Provided records START

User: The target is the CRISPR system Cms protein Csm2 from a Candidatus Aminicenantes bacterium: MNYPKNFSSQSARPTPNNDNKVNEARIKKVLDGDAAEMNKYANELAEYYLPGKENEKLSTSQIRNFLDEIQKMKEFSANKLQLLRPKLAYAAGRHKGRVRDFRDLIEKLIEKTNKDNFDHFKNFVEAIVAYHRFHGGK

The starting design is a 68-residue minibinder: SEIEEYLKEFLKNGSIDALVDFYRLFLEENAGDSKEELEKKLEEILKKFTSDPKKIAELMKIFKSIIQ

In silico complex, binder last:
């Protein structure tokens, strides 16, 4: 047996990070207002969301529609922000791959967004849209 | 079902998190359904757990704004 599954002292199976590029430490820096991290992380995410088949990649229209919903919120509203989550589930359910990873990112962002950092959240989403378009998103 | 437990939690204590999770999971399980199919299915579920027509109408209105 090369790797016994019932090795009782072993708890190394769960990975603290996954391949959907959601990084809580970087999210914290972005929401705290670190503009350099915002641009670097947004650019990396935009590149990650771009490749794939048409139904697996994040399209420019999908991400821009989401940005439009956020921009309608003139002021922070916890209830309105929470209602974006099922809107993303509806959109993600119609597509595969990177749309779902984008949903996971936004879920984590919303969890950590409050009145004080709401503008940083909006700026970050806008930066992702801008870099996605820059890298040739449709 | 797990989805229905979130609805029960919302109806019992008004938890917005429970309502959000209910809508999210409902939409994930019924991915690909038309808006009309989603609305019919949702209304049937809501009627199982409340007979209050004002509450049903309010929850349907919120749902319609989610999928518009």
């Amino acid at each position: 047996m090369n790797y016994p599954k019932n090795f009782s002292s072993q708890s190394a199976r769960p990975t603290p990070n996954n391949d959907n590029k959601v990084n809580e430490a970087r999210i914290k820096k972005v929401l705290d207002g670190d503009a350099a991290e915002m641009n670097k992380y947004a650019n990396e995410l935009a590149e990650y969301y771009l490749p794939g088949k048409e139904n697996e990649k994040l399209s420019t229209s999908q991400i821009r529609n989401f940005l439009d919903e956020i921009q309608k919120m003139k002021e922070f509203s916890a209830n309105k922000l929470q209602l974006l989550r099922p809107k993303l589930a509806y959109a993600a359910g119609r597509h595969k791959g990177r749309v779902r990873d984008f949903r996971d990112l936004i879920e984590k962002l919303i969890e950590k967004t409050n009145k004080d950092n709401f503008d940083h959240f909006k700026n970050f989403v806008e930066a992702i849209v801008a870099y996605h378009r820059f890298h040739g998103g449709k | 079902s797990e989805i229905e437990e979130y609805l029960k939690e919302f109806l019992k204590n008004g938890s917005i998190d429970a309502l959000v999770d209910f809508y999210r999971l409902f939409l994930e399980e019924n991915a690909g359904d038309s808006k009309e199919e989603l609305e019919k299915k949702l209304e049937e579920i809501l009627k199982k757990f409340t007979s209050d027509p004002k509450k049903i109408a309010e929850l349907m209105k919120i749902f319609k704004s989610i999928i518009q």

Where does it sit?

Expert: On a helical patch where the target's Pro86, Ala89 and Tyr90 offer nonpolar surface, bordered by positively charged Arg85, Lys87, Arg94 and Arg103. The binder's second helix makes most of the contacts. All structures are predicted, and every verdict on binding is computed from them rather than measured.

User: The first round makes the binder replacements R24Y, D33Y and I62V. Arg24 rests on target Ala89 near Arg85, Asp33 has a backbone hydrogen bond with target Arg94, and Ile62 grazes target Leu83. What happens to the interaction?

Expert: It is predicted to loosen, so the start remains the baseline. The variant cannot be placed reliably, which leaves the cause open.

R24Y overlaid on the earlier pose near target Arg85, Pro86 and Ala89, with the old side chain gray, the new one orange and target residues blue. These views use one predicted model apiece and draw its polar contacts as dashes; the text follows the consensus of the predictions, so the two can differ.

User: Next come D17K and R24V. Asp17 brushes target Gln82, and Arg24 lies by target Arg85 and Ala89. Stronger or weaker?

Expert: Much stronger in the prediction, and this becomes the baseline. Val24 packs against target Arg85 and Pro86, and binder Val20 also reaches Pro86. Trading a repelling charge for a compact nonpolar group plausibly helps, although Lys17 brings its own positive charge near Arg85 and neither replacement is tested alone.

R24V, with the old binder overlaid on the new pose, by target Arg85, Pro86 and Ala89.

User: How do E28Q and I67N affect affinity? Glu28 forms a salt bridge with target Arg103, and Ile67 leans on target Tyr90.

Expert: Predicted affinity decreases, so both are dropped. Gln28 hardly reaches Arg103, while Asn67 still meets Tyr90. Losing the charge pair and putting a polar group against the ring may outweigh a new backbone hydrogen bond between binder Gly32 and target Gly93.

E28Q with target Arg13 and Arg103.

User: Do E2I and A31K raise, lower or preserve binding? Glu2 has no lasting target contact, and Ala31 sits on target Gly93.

Provided records END

**Work to complete**.
Return, with no change at all, every line in the entries above from the line containing "Where does it sit?" through the line containing "User: Next come".

**Output below**.
Where does it sit?

Expert: On a helical patch where the target's Pro86, Ala89 and Tyr90 offer nonpolar surface, bordered by positively charged Arg85, Lys87, Arg94 and Arg103. The binder's second helix makes most of the contacts. All structures are predicted, and every verdict on binding is computed from them rather than measured.

User: The first round makes the binder replacements R24Y, D33Y and I62V. Arg24 rests on target Ala89 near Arg85, Asp33 has a backbone hydrogen bond with target Arg94, and Ile62 grazes target Leu83. What happens to the interaction?

Expert: It is predicted to loosen, so the start remains the baseline. The variant cannot be placed reliably, which leaves the cause open.

R24Y overlaid on the earlier pose near target Arg85, Pro86 and Ala89, with the old side chain gray, the new one orange and target residues blue. These views use one predicted model apiece and draw its polar contacts as dashes; the text follows the consensus of the predictions, so the two can differ.

User: Next come D17K and R24V. Asp17 brushes target Gln82, and Arg24 lies by target Arg85 and Ala89. Stronger or weaker?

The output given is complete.